**Exercise details:** The required output is the line with "Y58D, laid onto" through the final line of the entries, each one exactly as it stands.

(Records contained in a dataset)
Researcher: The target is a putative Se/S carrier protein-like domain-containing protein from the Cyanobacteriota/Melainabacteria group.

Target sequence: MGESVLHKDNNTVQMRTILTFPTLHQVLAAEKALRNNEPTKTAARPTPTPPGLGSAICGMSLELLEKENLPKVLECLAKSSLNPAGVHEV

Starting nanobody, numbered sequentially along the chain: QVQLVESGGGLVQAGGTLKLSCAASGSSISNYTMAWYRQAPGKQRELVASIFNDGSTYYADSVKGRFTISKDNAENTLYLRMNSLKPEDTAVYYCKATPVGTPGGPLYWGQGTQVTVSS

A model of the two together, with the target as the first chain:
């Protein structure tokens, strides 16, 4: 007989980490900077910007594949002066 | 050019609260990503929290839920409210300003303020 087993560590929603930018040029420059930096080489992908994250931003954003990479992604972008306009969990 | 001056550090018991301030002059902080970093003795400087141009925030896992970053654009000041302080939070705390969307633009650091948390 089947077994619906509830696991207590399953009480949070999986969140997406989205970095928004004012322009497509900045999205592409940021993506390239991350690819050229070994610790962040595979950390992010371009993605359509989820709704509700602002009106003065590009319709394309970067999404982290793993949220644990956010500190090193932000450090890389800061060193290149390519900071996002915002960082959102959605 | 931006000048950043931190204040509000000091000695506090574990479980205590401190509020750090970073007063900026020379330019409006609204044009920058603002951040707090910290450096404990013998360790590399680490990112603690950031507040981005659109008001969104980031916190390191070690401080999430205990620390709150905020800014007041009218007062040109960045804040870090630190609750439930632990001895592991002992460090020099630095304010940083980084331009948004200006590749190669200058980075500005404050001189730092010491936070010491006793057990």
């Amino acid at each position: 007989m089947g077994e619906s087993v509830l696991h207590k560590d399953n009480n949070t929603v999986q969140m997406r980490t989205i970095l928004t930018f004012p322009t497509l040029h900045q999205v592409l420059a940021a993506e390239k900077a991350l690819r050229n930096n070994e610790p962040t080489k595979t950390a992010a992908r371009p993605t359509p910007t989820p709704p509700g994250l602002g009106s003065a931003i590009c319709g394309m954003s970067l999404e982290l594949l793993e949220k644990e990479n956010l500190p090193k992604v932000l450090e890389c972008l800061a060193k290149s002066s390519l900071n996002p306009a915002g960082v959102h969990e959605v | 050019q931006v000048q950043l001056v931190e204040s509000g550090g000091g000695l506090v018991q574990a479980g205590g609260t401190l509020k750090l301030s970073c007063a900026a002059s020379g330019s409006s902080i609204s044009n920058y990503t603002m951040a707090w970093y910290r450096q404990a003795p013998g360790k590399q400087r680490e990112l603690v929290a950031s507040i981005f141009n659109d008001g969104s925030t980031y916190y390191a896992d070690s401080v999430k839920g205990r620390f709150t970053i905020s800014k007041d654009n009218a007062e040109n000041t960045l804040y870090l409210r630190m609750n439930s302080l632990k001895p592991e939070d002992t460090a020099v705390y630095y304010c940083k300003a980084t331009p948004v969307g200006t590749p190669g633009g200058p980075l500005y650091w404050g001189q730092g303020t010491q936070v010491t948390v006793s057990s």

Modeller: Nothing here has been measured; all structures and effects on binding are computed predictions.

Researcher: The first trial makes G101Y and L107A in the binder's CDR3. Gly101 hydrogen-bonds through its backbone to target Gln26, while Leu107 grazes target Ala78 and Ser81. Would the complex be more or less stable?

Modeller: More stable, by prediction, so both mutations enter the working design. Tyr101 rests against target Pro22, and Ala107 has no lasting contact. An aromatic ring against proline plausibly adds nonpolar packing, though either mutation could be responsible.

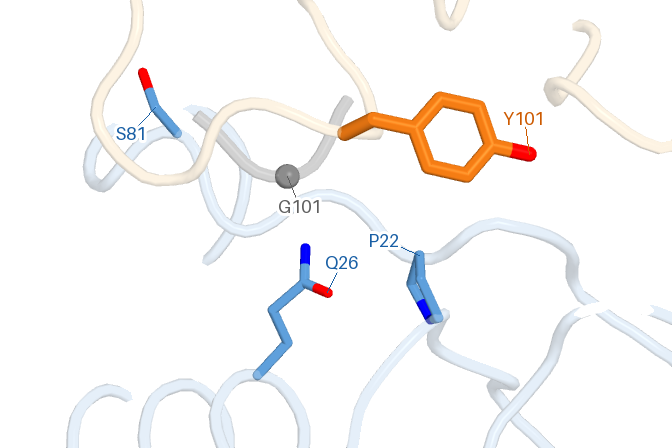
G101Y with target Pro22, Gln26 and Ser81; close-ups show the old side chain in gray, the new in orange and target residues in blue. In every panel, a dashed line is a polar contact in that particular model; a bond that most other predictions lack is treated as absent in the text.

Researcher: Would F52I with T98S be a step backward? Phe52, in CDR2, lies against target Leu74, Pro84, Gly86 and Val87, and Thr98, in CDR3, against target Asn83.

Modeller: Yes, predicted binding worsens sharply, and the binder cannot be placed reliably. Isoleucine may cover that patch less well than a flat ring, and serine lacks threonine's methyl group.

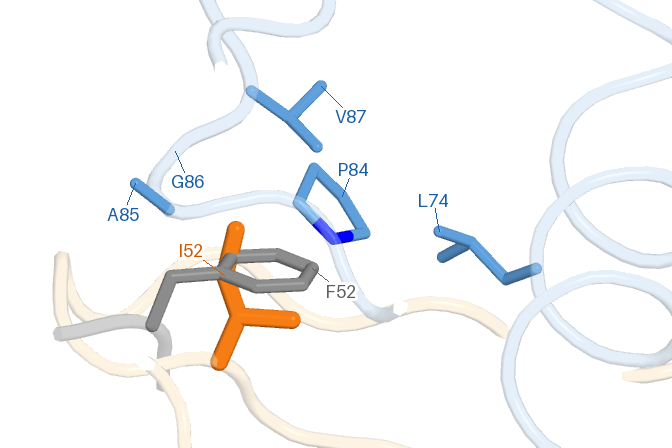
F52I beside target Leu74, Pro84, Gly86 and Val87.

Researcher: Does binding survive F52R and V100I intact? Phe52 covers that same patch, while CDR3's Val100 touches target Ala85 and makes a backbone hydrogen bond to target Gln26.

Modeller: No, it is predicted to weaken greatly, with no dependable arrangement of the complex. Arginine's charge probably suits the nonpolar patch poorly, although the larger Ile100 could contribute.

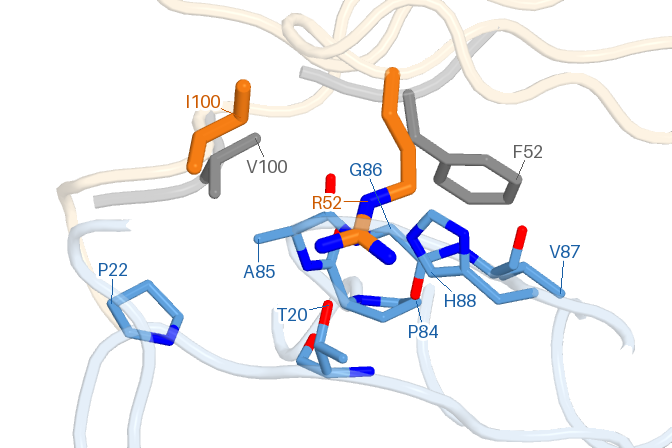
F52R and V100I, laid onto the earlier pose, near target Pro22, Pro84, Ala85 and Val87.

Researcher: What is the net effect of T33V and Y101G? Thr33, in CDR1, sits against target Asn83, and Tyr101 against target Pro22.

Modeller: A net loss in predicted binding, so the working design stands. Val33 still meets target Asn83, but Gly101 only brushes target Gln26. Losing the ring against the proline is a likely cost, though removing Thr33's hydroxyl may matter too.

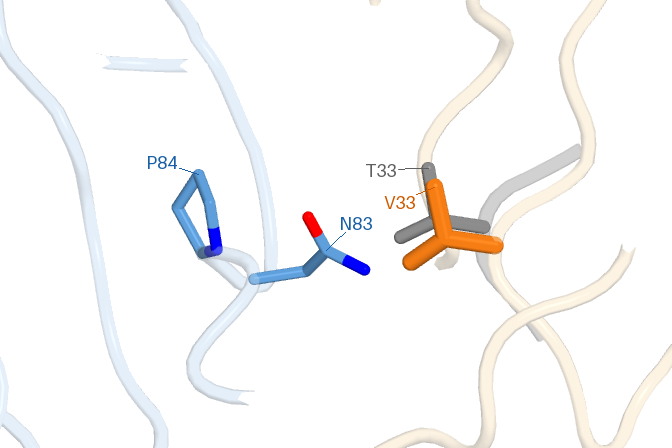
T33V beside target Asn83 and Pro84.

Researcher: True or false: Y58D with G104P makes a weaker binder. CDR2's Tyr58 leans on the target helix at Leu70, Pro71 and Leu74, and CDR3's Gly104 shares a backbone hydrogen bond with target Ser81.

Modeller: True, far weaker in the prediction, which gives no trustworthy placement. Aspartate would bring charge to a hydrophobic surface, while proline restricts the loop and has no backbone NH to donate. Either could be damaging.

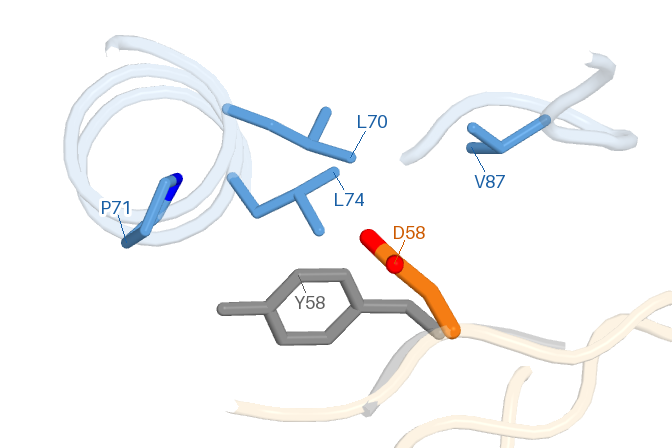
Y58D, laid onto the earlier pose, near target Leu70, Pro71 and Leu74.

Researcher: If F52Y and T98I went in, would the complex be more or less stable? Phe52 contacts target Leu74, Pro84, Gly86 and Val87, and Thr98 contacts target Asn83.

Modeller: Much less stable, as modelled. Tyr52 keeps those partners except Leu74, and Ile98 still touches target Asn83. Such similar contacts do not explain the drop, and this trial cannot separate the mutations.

**Solution for this task:**
Y58D, laid onto the earlier pose, near target Leu70, Pro71 and Leu74.

Researcher: If F52Y and T98I went in, would the complex be more or less stable? Phe52 contacts target Leu74, Pro84, Gly86 and Val87, and Thr98 contacts target Asn83.

Modeller: Much less stable, as modelled. Tyr52 keeps those partners except Leu74, and Ile98 still touches target Asn83. Such similar contacts do not explain the drop, and this trial cannot separate the mutations.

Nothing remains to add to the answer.